Suppose that you are making a sequence of $k$ choices. There are $n_1$ different ways to make the first choice, $n_2$ different ways to make the second choice, and so on, through $n_k$ different ways to make the $k$-th choice. Then there are altogether $n_1n_2\dots n_k$ different ways to make the whole sequence of choices.

(a) Once you set $f(1)=4$, you must assign values to $f(2)$ and $f(3)$. In each case this means picking one of the $5$ numbers $1,2,3,4$, and $5$, so there are $5\cdot5=25$ ways to make the two choices. Once you’ve done that, you’ve completely defined the function $f$, so there are $25$ functions $f:\{1,2,3\}\to\{1,2,3,4,5\}$ such that $f(1)=4$.

(b) The same basic approach to solving the problem and to explaining the solution can be used here as well.

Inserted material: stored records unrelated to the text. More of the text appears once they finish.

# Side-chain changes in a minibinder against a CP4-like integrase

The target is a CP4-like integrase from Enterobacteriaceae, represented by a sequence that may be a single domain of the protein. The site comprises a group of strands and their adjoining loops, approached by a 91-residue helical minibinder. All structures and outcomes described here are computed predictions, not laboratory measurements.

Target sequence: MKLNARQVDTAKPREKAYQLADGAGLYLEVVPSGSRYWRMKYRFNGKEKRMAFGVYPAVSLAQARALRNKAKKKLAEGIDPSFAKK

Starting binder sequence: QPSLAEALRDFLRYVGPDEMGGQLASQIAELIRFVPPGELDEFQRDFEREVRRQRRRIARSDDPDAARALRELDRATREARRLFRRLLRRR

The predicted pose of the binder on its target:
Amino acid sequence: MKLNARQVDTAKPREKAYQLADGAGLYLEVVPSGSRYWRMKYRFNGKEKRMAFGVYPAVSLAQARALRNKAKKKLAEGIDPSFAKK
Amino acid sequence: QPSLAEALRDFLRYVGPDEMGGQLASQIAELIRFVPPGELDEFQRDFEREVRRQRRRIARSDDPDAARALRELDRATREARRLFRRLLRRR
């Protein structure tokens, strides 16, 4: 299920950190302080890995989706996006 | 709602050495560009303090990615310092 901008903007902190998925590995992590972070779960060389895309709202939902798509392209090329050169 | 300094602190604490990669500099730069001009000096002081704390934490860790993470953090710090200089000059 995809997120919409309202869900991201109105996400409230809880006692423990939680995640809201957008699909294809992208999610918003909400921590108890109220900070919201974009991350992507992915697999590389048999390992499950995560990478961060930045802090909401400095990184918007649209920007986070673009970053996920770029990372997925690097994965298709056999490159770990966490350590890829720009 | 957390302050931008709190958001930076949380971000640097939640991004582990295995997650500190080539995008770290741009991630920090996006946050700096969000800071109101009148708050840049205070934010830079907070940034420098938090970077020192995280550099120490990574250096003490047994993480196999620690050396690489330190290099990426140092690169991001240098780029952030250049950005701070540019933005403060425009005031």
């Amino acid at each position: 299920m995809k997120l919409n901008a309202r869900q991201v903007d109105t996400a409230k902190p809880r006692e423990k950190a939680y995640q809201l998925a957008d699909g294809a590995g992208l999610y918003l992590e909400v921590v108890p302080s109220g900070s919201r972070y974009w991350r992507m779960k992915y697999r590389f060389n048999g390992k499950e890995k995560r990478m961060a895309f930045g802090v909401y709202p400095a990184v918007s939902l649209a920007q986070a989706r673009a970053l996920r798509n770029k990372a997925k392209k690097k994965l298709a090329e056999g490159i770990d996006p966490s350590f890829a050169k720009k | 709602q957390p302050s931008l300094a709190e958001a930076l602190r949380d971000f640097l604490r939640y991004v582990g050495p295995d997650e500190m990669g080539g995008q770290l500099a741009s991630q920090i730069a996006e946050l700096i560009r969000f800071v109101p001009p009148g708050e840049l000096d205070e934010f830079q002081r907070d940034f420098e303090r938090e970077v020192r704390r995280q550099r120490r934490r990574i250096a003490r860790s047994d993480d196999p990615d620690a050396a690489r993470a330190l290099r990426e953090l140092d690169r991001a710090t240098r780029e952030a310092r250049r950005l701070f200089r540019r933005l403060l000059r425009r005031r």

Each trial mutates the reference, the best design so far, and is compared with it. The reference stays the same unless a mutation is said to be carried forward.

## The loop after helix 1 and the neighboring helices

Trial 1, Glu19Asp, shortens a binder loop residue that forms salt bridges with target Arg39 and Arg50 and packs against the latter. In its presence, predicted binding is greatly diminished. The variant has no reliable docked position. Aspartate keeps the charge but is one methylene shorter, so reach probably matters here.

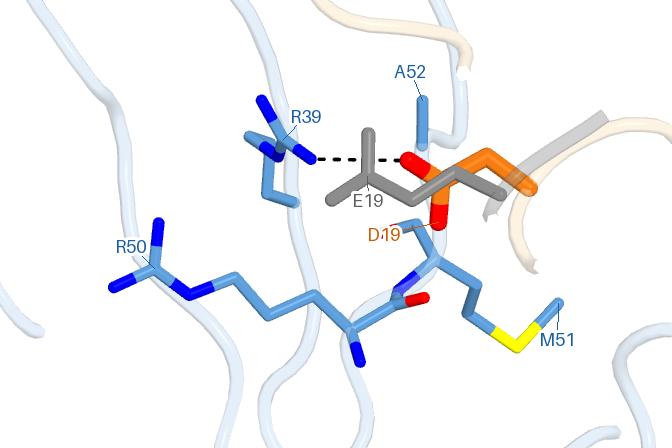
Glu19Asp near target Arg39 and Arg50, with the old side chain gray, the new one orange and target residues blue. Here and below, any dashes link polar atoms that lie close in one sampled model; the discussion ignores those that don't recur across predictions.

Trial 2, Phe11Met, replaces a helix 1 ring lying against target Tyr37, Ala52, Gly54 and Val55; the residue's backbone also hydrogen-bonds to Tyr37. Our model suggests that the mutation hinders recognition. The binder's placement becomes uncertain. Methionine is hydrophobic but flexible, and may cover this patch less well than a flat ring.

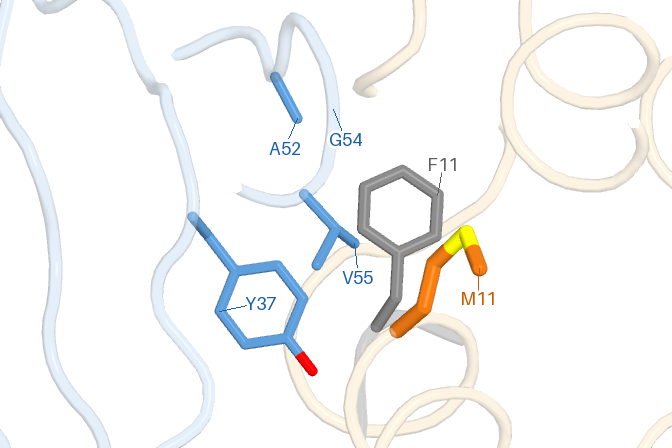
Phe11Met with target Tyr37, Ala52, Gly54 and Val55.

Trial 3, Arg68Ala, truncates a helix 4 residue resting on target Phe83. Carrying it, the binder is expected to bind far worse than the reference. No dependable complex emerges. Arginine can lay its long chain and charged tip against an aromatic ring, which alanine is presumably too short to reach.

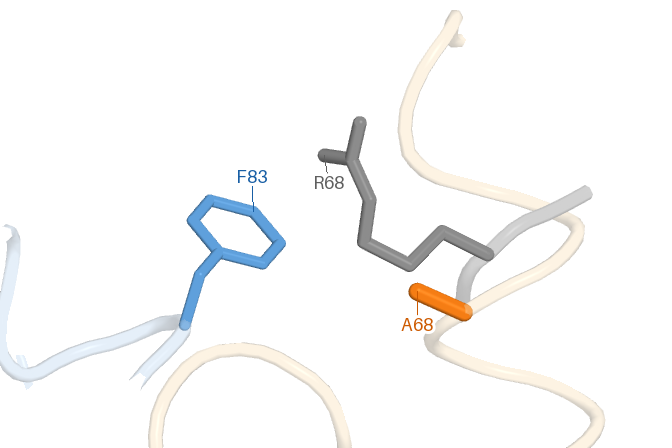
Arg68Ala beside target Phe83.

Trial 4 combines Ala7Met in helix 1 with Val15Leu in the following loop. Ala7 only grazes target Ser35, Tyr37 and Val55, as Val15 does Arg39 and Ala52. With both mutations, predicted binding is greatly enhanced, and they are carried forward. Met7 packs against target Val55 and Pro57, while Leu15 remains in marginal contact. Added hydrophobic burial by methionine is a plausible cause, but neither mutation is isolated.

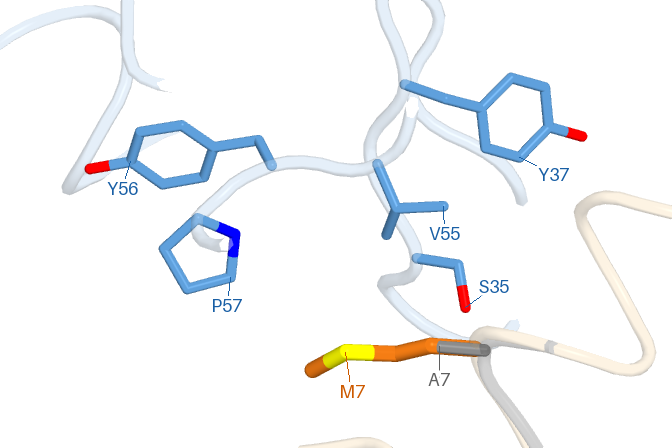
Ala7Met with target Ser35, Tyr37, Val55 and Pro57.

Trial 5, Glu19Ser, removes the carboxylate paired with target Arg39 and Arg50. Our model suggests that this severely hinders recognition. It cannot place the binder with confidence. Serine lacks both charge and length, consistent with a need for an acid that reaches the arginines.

(c) No, you can’t simply make $f(1)=1$ and choose $f(2)\in\{2,3,4,5\}$: if you count only those functions, you’re missing all of the functions that have $f(1)=3$ and $f(2)=5$, for instance. Once again look at it in terms of building $f$ one value at a time. You can let $f(1)$ be any of the five numbers $1,2,3,4$, and $5$. No matter which value you choose, you can let $f(2)$ be any of the four remaining numbers. Finally, you can let $f(3)$ be any of the five numbers. This sequence of three choices can be made in $5\cdot4\cdot5=100$ ways.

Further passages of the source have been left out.